E se a justiça diante de Deus deve ser obtida
somente pela fé, e isso em contradição com todas as obras - que, se um homem as
pratica, de acordo com a lei, “ele viverá por elas” - então é somente pela fé
que somos justificados diante de Deus ou que nada mais é necessário de nossa
parte. E de que natureza essa justiça deve ser é evidente.
Ainda: se fé e obras são opostas como contrárias e
inconsistentes, quando consideradas como o meio de alcançar a justiça ou
justificação diante de Deus, como claramente são, então é impossível sermos
justificados diante de Deus por eles no mesmo sentido e maneira. Portanto,
quando o apóstolo Tiago afirma que um homem é justificado pelas obras, e não
apenas pela fé, ele não pode pretender nossa justificação diante de Deus, onde
é impossível que ambos concordem; pois eles não apenas são declarados
inconsistentes pelo apóstolo neste lugar, mas introduziriam vários tipos de
justiça na justificação, que são inconsistentes e destrutivas um do outro. Este
foi o primeiro erro dos judeus, de onde esse aborto se seguiu, - eles não
procuraram justificação pela fé, mas como que pelas obras da lei.
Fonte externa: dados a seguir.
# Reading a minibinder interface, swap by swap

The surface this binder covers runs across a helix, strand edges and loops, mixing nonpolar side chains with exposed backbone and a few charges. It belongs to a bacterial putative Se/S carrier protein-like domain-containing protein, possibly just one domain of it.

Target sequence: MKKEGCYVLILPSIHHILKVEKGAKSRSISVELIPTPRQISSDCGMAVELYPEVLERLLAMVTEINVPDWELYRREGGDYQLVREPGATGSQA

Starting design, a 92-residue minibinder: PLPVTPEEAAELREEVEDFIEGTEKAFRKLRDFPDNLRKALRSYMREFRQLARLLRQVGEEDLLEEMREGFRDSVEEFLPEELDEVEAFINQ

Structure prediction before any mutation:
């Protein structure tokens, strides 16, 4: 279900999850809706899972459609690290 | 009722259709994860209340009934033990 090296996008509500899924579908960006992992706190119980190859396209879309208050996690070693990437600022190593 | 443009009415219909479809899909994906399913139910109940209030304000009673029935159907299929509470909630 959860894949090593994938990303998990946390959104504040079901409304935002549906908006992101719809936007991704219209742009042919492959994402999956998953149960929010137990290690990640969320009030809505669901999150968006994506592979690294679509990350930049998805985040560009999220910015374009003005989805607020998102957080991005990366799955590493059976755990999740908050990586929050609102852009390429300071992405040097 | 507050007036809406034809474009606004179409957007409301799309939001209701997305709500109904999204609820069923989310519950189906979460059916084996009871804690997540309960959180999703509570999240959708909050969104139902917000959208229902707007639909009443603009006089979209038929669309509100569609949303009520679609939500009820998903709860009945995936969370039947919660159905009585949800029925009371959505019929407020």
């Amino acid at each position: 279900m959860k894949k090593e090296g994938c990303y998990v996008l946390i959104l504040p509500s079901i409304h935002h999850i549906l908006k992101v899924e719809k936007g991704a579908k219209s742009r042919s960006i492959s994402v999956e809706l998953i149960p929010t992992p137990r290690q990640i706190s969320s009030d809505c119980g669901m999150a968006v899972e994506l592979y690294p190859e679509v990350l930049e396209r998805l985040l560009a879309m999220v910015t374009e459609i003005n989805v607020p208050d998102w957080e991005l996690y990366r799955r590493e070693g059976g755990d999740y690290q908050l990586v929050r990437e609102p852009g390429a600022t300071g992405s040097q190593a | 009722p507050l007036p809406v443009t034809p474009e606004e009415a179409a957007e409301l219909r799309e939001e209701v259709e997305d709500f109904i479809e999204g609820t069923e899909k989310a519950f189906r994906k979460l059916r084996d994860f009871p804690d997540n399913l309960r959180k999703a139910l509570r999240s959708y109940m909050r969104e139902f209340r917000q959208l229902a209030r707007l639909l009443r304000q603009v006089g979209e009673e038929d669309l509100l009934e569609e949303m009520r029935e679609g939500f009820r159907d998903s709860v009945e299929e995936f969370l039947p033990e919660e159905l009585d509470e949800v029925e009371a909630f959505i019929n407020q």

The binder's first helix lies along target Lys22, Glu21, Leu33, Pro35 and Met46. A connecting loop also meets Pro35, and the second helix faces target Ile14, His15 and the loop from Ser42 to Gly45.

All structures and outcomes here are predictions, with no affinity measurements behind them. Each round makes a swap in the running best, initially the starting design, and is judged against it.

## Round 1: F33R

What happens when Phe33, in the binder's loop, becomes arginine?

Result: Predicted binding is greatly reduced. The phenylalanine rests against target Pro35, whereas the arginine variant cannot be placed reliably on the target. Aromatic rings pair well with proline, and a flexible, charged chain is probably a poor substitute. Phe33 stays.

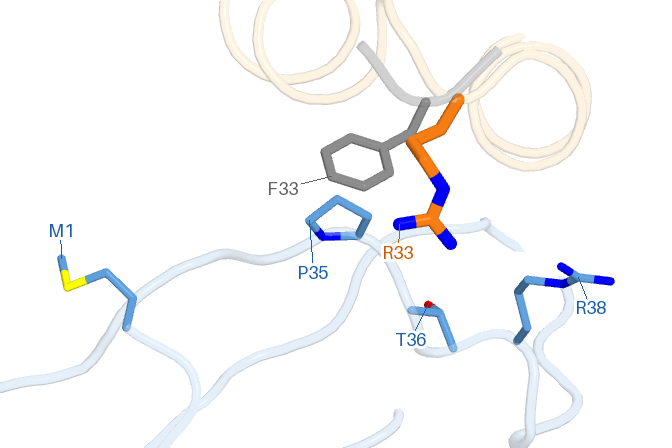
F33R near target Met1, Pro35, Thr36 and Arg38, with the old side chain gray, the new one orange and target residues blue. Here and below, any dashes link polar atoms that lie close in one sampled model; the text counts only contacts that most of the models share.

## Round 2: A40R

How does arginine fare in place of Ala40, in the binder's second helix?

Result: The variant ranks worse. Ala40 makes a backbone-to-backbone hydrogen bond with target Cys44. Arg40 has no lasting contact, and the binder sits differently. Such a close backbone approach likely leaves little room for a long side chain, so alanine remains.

O segundo erro deles foi quanto à própria justiça em
que um homem poderia ser justificado diante de Deus; por isso eles julgaram que
deveria ser sua própria justiça, cap. 10. 3. Sua própria justiça pessoal,
consistindo em seus próprios deveres de obediência, eles consideravam a única
justiça em que poderiam ser justificados diante de Deus. Portanto, eles
estabeleceram, como o fariseu, Lucas 18. 11, 12: e esse erro, com o objetivo
deles de "estabelecer sua própria justiça" , foi a principal causa
que os fez rejeitar a justiça de Deus; como ocorre com muitos hoje.
(Nota do tradutor: Jesus foi muito direto com os
judeus que lhe perguntaram quais eram as obras de Deus que eles deveriam fazer
para serem aceitos por Ele, e a resposta foi que era a de crerem nEle, Jesus,
que havia sido enviado para o referido propósito.)
Tudo o que é feito em nós, ou realizado por nós,
como obediência a Deus, é nossa própria justiça. Embora isso seja feito com fé,
e pelos meios auxiliares da graça de Deus, ainda é nosso subjetivamente, e, até
agora, uma vez que é uma justiça, é a nossa própria. Mas toda a justiça,
qualquer que seja a nossa, é muito diferente da justiça pela qual devemos ser
justificados diante de Deus, pois esse é o esforço mais sincero para
estabelecê-la - isto é, para torná-la da maneira pela qual possamos ser
justificados, é um meio eficaz para nos fazer recusar uma submissão e uma
aceitação de que somente nós podemos ser assim.
Isso arruinou os judeus e será a ruína de todos os
que seguirão o exemplo deles na busca pela justificação; contudo, não é fácil
para os homens seguirem de outra maneira ou serem afastados disso. Assim, o
apóstolo sugere nessa expressão: “Eles não se submeteram à justiça de Deus.”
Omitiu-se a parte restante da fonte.